I think when it isn’t quite as hot, you can ride the stage. When the temps are that high, it’s not good to stress the horses more than they are already stressed merely by pulling the coach. Slowly pulling the coach. It’s a pretty big carriage, though they are also huge horses.
Still, heat kills. It’s bad enough to make horses pull the stage in such weather, but to add the weight of passengers might be too much. Those big horses come dear, you know. The interior of the stage is probably pretty hot too.
As we wandered around the town, we bought souvenir tee shirts. One for me, one for Garry. Of course, we did. Wouldn’t you? They were pretty pricey, so we bought only two. We also bought some books. And a calendar. I think we would have bought the coach, the horses and maybe the saloon if we could have. We really liked Tombstone.

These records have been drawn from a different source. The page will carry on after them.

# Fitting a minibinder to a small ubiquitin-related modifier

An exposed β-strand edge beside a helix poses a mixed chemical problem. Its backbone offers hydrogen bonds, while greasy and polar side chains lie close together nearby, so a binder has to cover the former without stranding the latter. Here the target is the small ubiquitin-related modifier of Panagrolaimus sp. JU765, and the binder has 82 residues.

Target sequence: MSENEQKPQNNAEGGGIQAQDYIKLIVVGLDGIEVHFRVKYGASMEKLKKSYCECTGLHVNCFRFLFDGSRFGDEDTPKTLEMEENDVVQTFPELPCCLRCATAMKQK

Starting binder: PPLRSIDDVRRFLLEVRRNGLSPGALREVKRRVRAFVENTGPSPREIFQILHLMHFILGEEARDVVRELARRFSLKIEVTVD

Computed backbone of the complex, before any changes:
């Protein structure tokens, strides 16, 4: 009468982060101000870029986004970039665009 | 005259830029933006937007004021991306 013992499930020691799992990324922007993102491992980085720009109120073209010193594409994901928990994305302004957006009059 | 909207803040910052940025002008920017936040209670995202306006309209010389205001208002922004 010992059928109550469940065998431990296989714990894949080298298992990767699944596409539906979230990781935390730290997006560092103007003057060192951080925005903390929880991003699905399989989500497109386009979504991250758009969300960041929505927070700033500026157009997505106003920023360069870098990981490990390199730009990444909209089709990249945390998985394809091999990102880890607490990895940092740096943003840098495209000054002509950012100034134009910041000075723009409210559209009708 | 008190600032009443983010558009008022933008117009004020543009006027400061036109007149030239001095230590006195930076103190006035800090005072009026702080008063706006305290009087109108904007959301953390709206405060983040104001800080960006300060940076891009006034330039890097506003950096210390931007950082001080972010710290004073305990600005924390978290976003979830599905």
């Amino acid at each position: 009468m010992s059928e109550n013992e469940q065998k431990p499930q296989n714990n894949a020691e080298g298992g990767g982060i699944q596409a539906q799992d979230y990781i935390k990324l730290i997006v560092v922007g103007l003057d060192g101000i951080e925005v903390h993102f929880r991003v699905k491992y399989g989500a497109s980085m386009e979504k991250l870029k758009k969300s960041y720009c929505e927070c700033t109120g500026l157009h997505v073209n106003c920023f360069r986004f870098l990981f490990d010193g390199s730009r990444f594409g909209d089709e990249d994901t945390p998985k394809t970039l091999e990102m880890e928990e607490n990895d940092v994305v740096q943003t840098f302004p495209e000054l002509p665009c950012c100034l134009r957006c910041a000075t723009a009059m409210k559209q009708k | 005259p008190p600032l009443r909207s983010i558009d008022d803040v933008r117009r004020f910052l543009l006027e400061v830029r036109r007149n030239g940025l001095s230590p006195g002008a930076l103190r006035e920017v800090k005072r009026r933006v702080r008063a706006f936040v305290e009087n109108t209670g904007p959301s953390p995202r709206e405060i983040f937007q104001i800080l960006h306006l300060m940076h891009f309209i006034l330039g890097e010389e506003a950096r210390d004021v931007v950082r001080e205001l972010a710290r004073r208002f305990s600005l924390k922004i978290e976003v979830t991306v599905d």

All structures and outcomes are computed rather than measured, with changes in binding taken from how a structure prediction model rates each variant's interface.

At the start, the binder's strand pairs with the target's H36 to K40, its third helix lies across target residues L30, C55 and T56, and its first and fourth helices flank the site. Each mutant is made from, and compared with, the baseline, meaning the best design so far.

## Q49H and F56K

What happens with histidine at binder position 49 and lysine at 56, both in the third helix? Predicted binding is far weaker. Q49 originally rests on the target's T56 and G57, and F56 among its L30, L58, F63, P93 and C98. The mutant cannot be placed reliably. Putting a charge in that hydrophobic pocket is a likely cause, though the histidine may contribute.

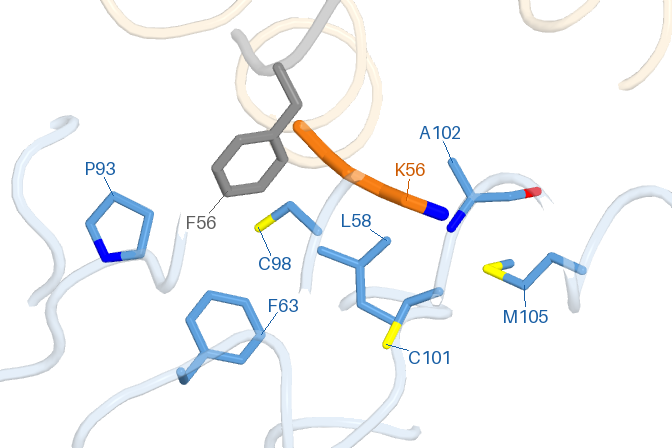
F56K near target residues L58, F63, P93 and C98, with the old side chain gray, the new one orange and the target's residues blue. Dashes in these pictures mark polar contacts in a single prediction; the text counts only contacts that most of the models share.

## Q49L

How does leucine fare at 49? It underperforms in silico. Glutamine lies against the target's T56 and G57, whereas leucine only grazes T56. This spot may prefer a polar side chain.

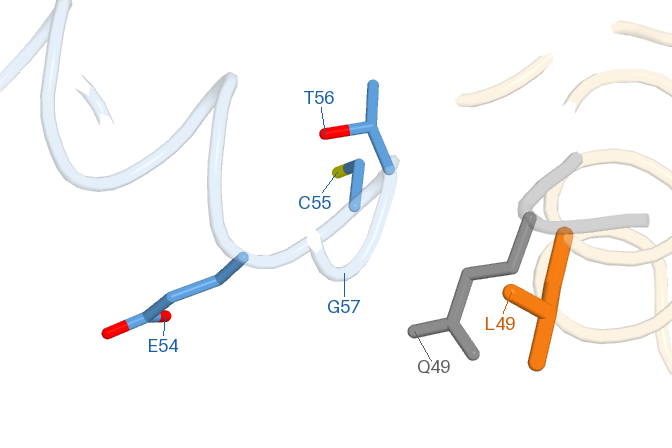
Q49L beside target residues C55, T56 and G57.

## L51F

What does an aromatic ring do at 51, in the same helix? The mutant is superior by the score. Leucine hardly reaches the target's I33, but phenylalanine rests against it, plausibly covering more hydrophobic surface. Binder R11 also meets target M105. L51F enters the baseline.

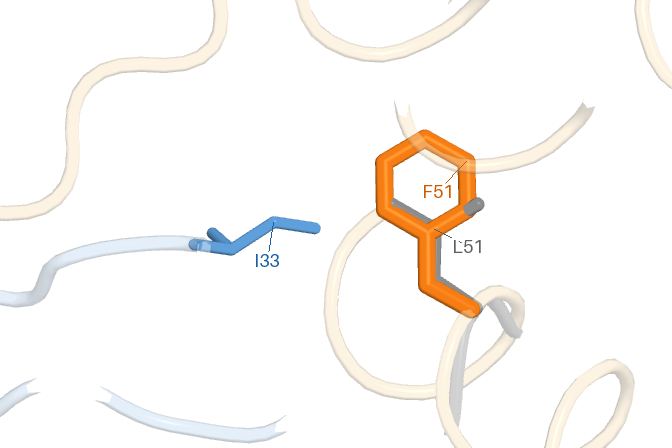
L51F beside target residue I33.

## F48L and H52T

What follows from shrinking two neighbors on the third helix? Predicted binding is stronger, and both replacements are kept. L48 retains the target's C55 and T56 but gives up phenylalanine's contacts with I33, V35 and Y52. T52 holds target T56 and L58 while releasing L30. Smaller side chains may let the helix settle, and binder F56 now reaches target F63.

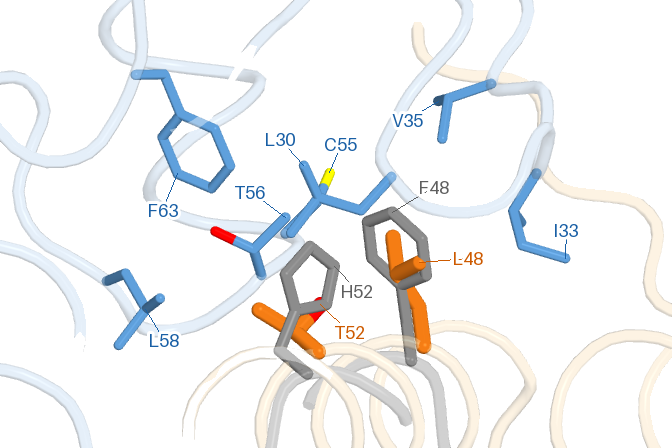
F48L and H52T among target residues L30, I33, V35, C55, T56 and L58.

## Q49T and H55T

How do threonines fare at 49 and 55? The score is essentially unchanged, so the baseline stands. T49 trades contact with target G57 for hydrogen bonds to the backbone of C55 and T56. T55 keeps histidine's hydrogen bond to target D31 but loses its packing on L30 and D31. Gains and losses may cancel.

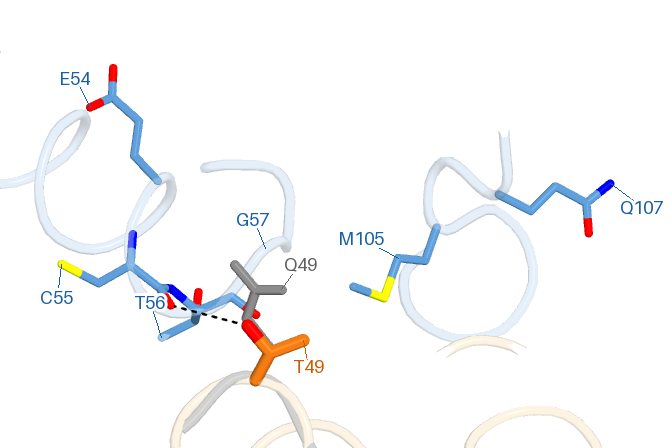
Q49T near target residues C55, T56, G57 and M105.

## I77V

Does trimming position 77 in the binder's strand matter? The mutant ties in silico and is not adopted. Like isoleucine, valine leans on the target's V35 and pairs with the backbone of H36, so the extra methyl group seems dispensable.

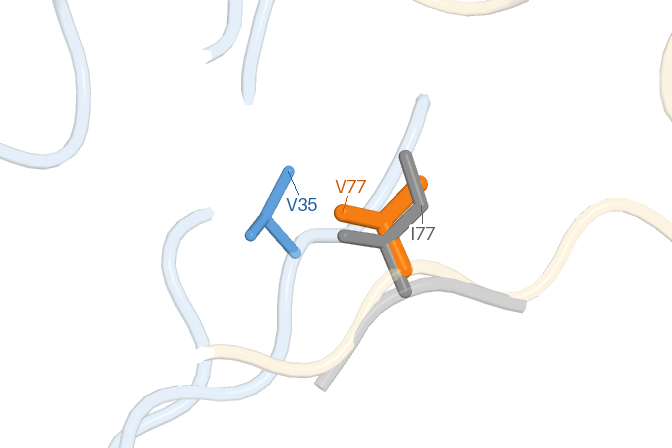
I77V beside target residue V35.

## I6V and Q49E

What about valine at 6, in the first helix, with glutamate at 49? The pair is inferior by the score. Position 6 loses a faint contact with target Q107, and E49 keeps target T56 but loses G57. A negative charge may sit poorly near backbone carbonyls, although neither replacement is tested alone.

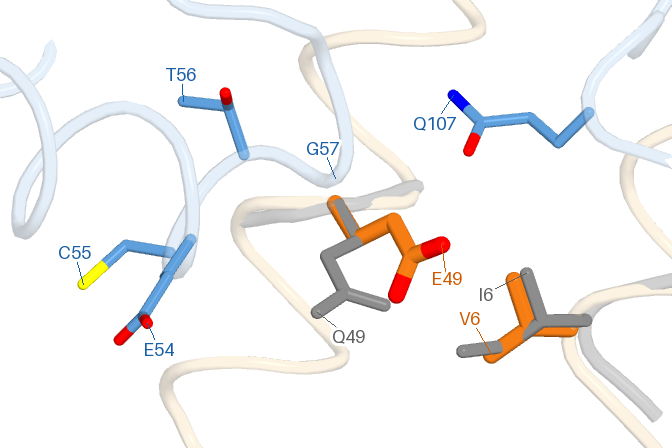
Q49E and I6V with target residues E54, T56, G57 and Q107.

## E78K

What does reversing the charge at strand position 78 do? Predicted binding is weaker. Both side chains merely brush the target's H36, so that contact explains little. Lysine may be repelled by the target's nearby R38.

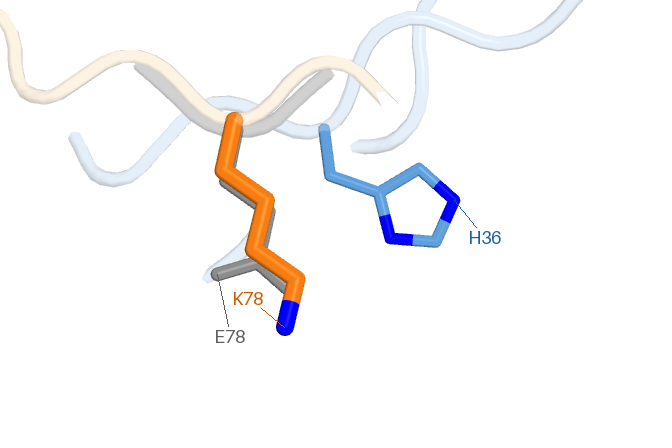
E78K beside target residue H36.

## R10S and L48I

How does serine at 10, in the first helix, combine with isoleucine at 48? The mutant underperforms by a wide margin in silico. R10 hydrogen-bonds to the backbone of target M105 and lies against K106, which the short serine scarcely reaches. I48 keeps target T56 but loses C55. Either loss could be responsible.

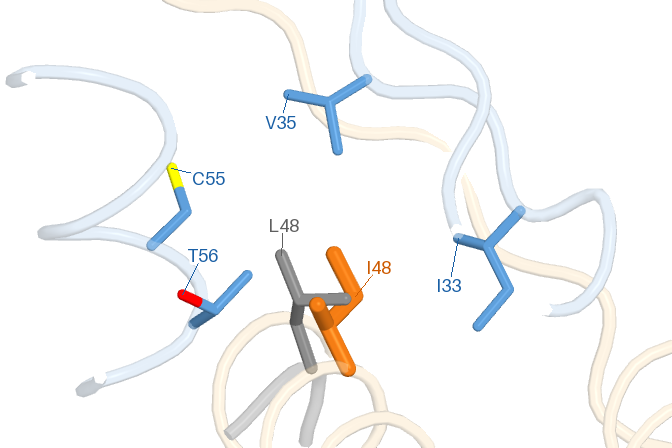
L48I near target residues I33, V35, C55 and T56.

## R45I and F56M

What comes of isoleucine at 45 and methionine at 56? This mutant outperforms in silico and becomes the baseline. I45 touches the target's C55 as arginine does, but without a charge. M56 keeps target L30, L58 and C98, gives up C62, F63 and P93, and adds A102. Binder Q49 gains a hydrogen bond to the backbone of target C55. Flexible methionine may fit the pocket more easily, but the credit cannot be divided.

We also love the movie. I really don’t know how many times we’ve watched it. Often enough so we both know all the lines. the scenes. We laugh before it’s funny because we already know. So being in Tombstone was awesome. No, I mean it. Really awesome. As in “we were struck with awe” and also, we didn’t fall down with heat stroke, though I’m pretty sure we were pretty close to it.
Garry bought a tee-shirt that said “You tell ’em I’M coming…” and mine said, “And Hell’s coming with me.” You had to see us together to really feel it.
These days, our sense of justice has been so deeply damaged, we have returned to watching Westerns to get some of that old justice juice going.
The movie is “Tombstone.” It was shot in Tombstone, Arizona in 1993. They more or less rebuilt the town to make the movie and have kept it that way. It brings in tourists. We are exactly the kind of tourists for whom they are always waiting.
We would gladly have spent more money, but retirees don’t have a lot of spare money. And, to be fair, we own many, many tee-shirts already. I had settled for taking pictures and staying in the shade. No wonder they had covers over the sidewalks. Even for Arizona, that was a serious heat wave, but at least the shade made it possible to inhale.
We watched Wyatt and his crew clean up the west. They killed them all. The move is full length, but it always feels too short. Garry says that’s how you know a movie is perfect because you don’t want it to end.